Collected data entries
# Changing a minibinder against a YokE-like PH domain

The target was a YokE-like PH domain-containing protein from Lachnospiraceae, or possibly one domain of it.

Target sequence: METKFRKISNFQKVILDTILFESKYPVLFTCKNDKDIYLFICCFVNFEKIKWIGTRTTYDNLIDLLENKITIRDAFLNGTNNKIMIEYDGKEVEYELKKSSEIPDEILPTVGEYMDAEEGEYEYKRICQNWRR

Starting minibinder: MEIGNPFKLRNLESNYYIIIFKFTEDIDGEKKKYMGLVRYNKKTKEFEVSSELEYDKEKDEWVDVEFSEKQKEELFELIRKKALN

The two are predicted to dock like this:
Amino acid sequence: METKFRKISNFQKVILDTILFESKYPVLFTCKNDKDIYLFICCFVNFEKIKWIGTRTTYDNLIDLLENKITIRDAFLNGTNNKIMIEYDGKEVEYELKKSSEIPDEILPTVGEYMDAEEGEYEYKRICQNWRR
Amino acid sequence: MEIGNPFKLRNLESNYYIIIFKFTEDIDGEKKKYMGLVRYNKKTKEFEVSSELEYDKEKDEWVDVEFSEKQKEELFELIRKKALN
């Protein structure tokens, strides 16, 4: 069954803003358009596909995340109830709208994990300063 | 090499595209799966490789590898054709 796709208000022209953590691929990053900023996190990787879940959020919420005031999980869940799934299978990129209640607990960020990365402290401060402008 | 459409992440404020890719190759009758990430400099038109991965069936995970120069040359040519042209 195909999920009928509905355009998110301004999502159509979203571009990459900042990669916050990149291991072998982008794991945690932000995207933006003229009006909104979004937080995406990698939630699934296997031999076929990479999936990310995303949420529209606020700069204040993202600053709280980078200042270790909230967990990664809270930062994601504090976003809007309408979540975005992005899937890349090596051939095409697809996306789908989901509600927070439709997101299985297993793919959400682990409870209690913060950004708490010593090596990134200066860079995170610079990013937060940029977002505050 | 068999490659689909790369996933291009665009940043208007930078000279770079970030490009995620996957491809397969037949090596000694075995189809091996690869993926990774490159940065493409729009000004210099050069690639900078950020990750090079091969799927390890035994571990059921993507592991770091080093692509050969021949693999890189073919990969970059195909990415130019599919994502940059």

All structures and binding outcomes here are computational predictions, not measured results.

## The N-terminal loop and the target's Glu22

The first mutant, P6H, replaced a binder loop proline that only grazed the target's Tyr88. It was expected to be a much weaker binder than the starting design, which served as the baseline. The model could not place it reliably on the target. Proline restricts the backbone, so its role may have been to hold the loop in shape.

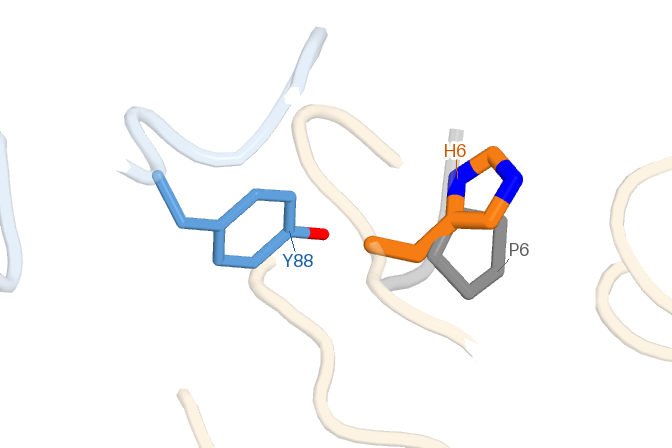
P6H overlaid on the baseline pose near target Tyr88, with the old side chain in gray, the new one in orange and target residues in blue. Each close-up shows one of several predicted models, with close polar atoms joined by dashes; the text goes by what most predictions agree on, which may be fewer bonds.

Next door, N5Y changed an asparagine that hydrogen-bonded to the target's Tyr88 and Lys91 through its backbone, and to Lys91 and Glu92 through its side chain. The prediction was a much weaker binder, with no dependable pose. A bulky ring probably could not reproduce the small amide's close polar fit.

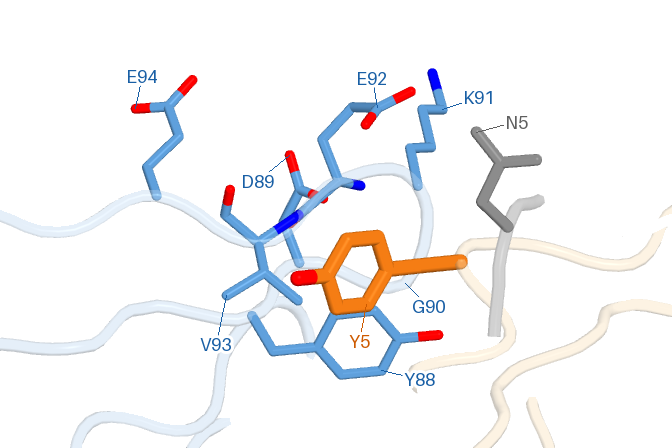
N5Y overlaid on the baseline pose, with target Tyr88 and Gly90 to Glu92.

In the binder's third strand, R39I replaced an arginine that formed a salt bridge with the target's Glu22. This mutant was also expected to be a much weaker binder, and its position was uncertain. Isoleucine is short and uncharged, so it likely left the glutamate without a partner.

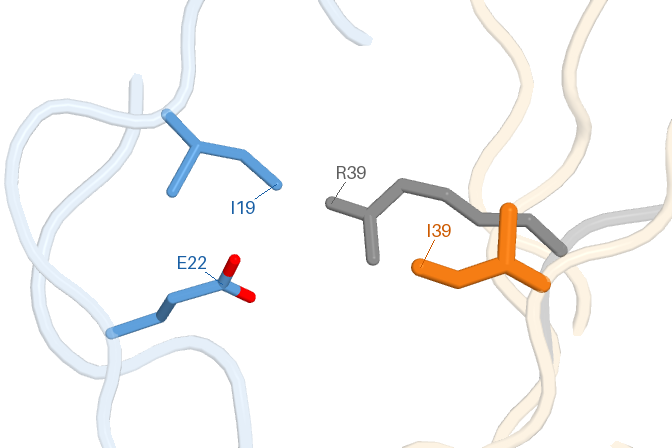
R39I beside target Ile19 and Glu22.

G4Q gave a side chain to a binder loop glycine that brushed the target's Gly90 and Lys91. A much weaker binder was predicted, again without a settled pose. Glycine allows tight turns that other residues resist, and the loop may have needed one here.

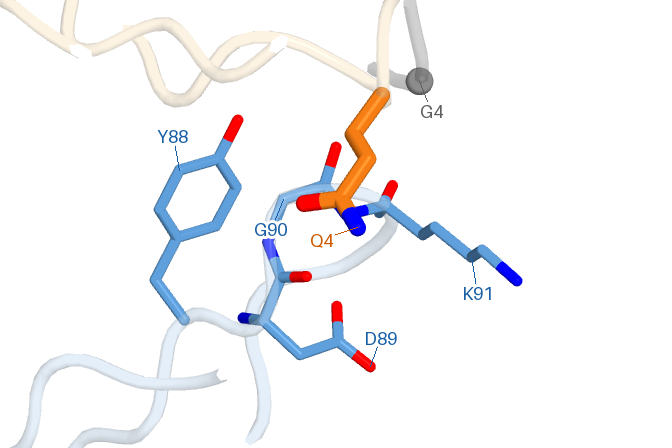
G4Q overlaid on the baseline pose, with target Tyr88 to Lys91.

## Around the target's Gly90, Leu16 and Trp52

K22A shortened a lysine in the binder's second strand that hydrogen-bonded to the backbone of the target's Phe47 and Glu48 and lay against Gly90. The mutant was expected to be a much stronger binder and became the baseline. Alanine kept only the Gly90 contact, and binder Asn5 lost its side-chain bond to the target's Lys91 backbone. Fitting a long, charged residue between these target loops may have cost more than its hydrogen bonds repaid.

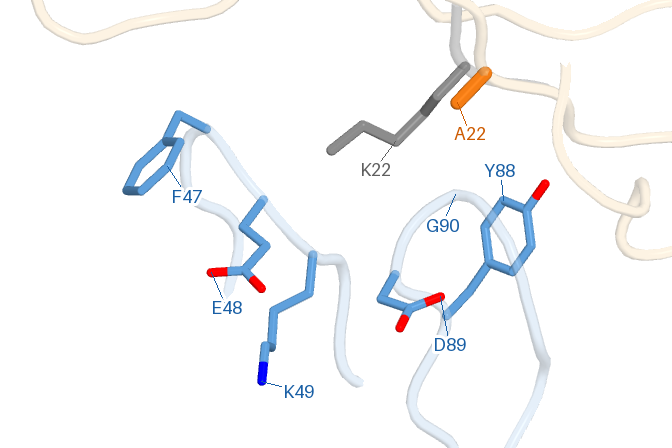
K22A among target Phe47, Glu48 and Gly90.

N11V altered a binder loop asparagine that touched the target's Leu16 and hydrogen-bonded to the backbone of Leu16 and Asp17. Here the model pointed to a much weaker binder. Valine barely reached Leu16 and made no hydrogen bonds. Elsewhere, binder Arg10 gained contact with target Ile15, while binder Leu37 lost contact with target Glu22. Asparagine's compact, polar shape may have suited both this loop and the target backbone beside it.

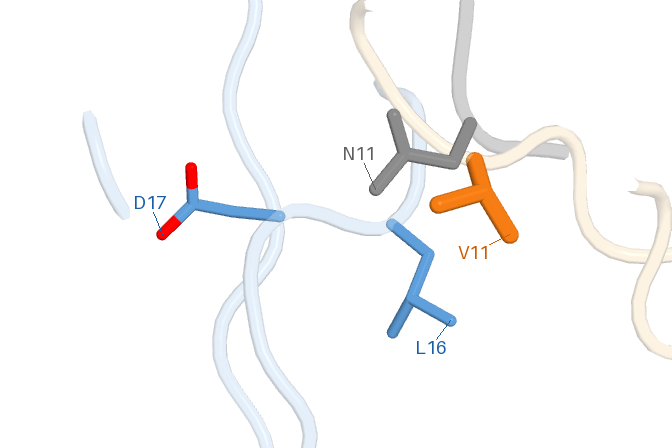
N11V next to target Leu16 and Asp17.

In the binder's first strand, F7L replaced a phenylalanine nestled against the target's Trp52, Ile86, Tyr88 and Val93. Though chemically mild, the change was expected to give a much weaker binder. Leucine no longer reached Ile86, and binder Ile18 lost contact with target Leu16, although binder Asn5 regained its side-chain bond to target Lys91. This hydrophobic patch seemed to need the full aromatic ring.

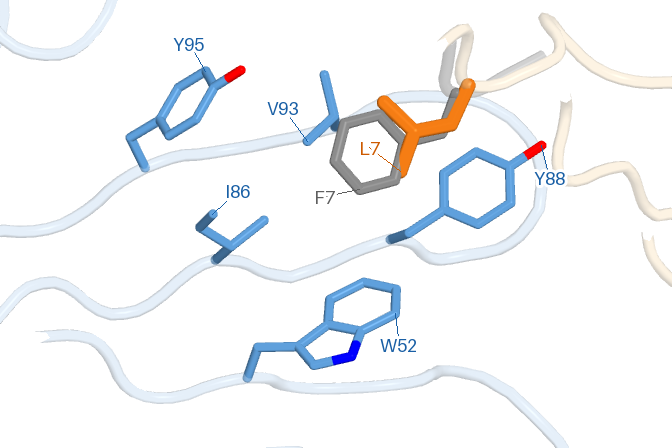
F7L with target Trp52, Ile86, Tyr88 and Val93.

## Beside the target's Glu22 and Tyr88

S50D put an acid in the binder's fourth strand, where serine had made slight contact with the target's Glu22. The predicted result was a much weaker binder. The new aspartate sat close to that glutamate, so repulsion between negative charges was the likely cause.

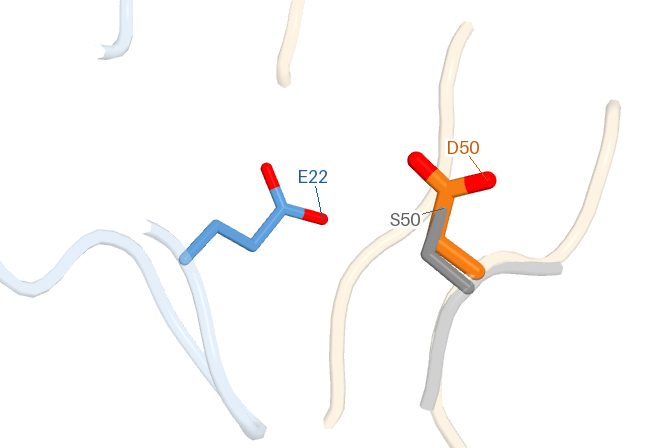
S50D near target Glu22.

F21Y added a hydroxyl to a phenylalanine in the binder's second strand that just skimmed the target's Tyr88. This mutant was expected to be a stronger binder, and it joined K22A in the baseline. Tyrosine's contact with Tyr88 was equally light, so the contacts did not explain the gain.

§ Assignment
Using the data above, retype exactly the lines from the line with "In the binder's third" to the line with "K22A among target Phe47, Glu48 and Gly90.", inclusive. No pictures and nothing else.

§ Result
In the binder's third strand, R39I replaced an arginine that formed a salt bridge with the target's Glu22. This mutant was also expected to be a much weaker binder, and its position was uncertain. Isoleucine is short and uncharged, so it likely left the glutamate without a partner.

R39I beside target Ile19 and Glu22.

G4Q gave a side chain to a binder loop glycine that brushed the target's Gly90 and Lys91. A much weaker binder was predicted, again without a settled pose. Glycine allows tight turns that other residues resist, and the loop may have needed one here.

G4Q overlaid on the baseline pose, with target Tyr88 to Lys91.

## Around the target's Gly90, Leu16 and Trp52

K22A shortened a lysine in the binder's second strand that hydrogen-bonded to the backbone of the target's Phe47 and Glu48 and lay against Gly90. The mutant was expected to be a much stronger binder and became the baseline. Alanine kept only the Gly90 contact, and binder Asn5 lost its side-chain bond to the target's Lys91 backbone. Fitting a long, charged residue between these target loops may have cost more than its hydrogen bonds repaid.

K22A among target Phe47, Glu48 and Gly90.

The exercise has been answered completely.